Wednesday, 22 August 2012

The MOU, Big Box economics and shopping centres

Paul Sweeney: The Rule Book by which Ireland is presently run, “The Memorandum of Understanding” (MOU) between the Troika and the Government, is forcing the government to impose a high level of austerity and some welcome reforms, like the belated regulation of the rotten banking system; reform of the legal system which is run by lawyers for lawyers; and then some other “reforms”.

One such other “reform” in the MOU which has actually been implemented is to allow more Big Box supermarkets on the edges of towns, with vast car parks, hollowing out urban centres.

Right wing economic ideologues love Big Box economics. Some little ideologue slipped this “reform” into the MOU and now it is being enacted. They hope that it will bring down prices. It may for a while, till the competition has been eliminated and urban centres destroyed.

Too many economists are indifferent to the non-economic impacts of economic decisions. The destruction of urban centres and replacement by Big Boxes is outside “pure economics”, they will argue. They may however, concede that once competition has been wiped out, prices may rise again, but console us with their belief that the market will operate and it will eventually bring in other Big Boxes in competition with Big Box No 1.

Dundrum Shopping Centre, while less of a Big Ugly Box than many others, has sucked much of the heart out of Rathmines, Dun Laoire, Bray and other south Dublin urban town centres.

Supermarket sizes had been regulated by the state under retail planning laws in Ireland. They were “relaxed” to allow IKEA to drop its vast box into Finglas. IKEA threatened to hover up all the business from Northern Ireland and not to pay any VAT here. The government caved in.

Now more big boxes are to be allowed to be built all over Ireland thanks to the section on retail size inserted into the MOU.

In the light of the news that Ireland has the highest number of shopping centres per head of population in Europe, this will not happen too soon. This information on the flood of shopping centres is revealed in a survey of 24 countries by the commercial property consultancy, Jones Lang Lasalle. I do not think we needed a survey to find out that we had lots of empty shops, but nonetheless such empirical evidence is very useful to inform future decisions.

The survey found that Ireland had almost 500sqm of shopping centre space per 1,000 people - more than twice the average European of 179sqm per thousand. Most of our shopping centres had being constructed during the boom. Too many are located in regional locations which cannot now sustain all of their units.

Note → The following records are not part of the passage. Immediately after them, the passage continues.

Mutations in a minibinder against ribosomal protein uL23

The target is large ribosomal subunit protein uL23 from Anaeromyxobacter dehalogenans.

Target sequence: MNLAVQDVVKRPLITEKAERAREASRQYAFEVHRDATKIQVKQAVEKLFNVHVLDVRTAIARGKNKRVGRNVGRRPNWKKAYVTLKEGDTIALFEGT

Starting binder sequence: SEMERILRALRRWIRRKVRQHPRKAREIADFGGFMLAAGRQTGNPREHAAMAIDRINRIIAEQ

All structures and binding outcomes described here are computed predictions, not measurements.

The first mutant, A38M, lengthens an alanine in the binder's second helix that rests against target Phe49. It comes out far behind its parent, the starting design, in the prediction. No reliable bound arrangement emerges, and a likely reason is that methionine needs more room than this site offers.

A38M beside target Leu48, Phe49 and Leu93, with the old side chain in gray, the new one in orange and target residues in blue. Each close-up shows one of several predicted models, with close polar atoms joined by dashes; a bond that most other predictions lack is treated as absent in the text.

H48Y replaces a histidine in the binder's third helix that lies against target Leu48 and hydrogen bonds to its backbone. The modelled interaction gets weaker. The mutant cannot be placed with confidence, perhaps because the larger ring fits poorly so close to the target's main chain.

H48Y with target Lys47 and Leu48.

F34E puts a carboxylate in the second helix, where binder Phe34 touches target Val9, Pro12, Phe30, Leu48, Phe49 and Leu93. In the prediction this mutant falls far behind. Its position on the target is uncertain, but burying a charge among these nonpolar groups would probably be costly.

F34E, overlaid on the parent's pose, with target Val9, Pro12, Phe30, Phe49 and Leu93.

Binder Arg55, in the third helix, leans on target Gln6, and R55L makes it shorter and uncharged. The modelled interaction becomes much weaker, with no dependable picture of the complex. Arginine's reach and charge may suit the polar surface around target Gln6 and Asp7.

It is therefore no surprise that even when the bust ends, Jones Lang Lasalle predicts that even a return to a healthy retail trade will not be enough to provide tenants for all of the retail space that has resulted since the boom.

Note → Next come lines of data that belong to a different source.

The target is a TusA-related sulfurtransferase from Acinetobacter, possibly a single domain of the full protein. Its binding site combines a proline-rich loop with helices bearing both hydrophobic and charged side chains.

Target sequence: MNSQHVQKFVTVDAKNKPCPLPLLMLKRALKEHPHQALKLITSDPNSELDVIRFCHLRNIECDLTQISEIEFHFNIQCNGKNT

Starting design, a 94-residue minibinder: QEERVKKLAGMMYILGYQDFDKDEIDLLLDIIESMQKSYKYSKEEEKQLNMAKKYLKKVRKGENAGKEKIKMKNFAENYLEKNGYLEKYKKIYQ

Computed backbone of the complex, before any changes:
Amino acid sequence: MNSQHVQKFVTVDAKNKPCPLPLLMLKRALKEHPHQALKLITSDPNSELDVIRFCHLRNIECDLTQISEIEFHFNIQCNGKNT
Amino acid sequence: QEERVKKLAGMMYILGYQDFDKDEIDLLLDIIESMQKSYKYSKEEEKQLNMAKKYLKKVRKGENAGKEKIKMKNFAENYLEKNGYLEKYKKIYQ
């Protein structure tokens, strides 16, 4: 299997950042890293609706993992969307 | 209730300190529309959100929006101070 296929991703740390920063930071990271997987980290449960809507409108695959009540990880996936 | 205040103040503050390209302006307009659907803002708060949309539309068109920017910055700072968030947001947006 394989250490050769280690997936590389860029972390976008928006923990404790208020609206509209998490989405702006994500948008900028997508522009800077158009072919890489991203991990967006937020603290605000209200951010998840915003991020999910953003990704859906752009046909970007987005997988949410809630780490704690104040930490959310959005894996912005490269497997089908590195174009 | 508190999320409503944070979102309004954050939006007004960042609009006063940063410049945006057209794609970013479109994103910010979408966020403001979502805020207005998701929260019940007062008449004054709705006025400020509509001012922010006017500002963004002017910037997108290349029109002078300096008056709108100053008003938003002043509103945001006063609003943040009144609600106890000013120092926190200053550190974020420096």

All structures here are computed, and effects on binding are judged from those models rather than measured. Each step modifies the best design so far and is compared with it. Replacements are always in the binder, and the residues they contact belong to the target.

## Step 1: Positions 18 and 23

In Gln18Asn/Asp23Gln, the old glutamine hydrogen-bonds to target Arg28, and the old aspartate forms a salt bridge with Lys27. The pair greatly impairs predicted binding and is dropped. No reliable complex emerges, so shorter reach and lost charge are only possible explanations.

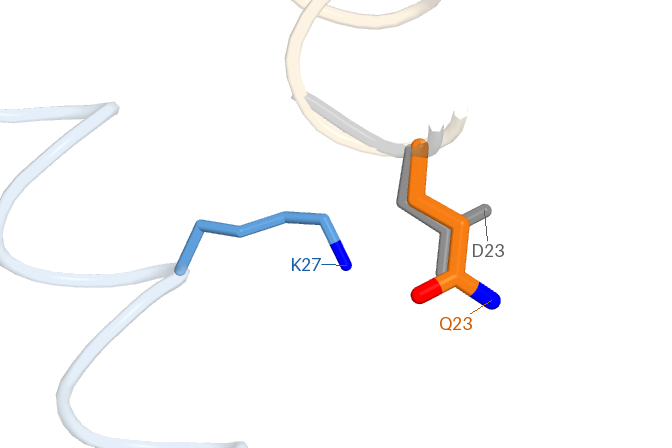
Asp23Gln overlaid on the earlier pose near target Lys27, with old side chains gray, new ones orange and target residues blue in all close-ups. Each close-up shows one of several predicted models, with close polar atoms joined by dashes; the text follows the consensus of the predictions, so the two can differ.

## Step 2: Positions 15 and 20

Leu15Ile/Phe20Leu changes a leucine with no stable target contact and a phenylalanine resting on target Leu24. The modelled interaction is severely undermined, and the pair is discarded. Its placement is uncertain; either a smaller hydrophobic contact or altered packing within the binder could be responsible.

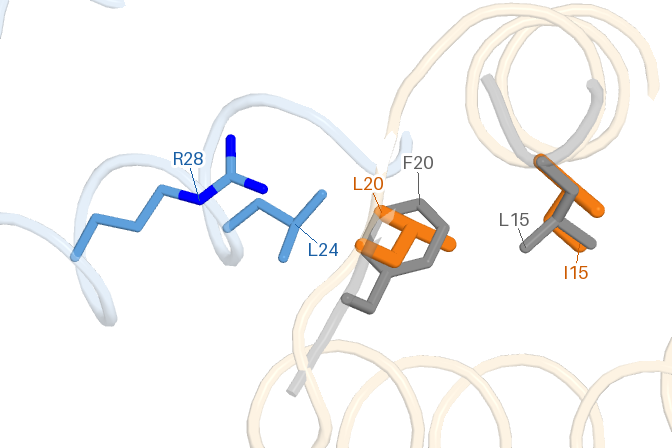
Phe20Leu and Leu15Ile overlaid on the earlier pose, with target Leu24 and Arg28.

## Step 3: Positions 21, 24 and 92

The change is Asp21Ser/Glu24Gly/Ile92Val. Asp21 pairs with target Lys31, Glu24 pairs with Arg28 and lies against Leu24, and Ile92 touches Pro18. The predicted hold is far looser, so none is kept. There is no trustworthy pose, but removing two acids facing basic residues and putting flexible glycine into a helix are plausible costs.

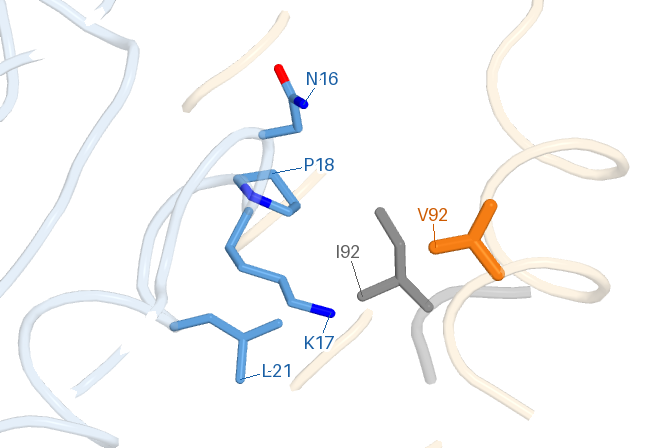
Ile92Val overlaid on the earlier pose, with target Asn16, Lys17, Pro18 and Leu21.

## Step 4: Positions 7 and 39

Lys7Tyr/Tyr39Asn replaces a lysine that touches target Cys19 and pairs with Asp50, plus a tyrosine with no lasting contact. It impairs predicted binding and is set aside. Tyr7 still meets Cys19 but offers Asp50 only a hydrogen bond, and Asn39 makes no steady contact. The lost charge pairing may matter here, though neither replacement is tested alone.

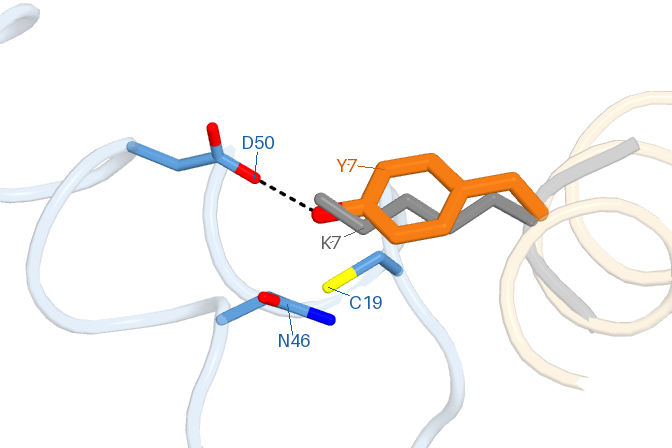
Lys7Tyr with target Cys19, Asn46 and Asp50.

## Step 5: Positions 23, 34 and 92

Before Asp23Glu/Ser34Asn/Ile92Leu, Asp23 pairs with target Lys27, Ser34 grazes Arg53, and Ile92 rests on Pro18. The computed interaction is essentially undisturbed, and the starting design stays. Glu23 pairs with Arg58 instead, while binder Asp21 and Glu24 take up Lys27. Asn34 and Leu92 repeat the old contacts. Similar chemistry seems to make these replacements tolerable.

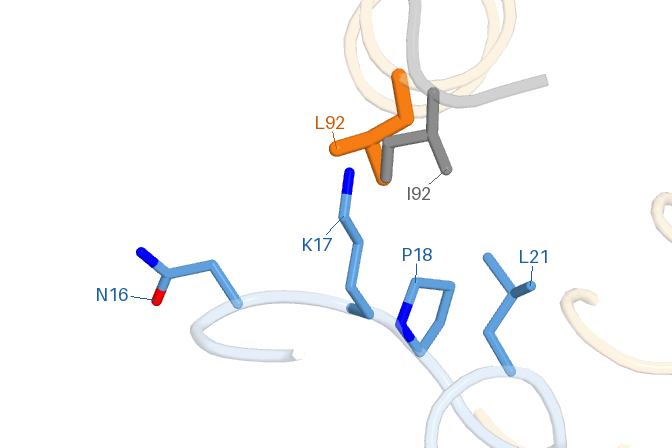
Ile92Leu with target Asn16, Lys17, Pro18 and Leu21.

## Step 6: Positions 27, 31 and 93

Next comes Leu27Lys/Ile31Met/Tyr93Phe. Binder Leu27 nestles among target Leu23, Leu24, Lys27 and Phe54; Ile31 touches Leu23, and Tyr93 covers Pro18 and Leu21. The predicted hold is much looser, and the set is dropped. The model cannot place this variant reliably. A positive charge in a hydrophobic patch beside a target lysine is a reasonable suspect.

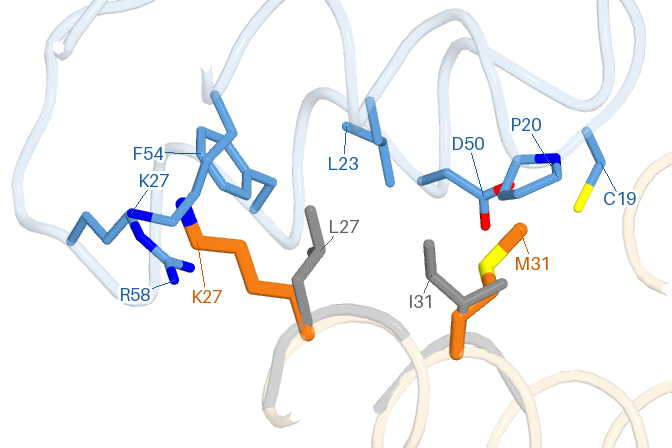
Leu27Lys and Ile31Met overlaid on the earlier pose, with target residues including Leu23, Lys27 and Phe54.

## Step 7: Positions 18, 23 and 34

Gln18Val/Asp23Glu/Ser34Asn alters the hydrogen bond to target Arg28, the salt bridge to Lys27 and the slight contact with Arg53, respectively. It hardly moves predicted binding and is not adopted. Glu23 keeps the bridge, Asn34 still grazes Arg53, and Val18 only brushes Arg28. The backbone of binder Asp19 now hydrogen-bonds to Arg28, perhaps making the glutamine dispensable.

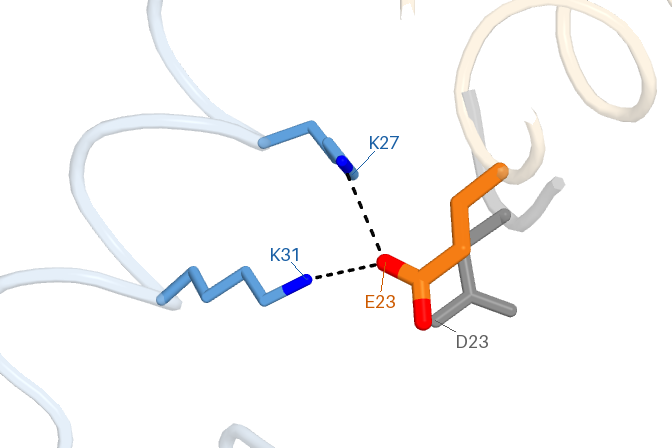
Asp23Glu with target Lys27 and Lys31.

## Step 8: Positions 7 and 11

State regulation has its faults, limits and errors are made, but the superiority of the market as the alternative has been found deeply wanting in Ireland, even before this relaxation of the retail planning laws. The inane property boom has cost us all muchos dineros, but will leave also a horrible physical blight on our cities and towns for decades to come.

Perhaps after we say goodbye to the Troika, if it happens, in 2014, the government will reassert itself as a government for the people and will reinstate the retail planning laws to protect our urban heritage from this clause in the MOU which enshrines suburban retail Big Box Blight all over Ireland.

1 comment:

Brian Woods Snr said...

@ PS: "... the government will reassert itself as a government for the people ..." Labour took the shilling so they will follow the drum.

Not a snowball's chance in Hell. I should not worry about the retail sector. Its essentially living on life-support. Further increases in energy costs will curtail consumers and direct their attention toward survival.

You will have to explain some simple math to our politicians. They can only spend what they take in by way of taxation. Borrowing for day-to-day spending creats a debt burden which will be unpayable (taxpayer's incomes are falling). So attempting to take more tax for from less income is what class of math? Einstein's definition of lunacy comes to mind.

And do not expect the Growth Fairy to help out. The economic paradigm of Permagrowth is over, but like a headless corpse it has a few strides to go yet.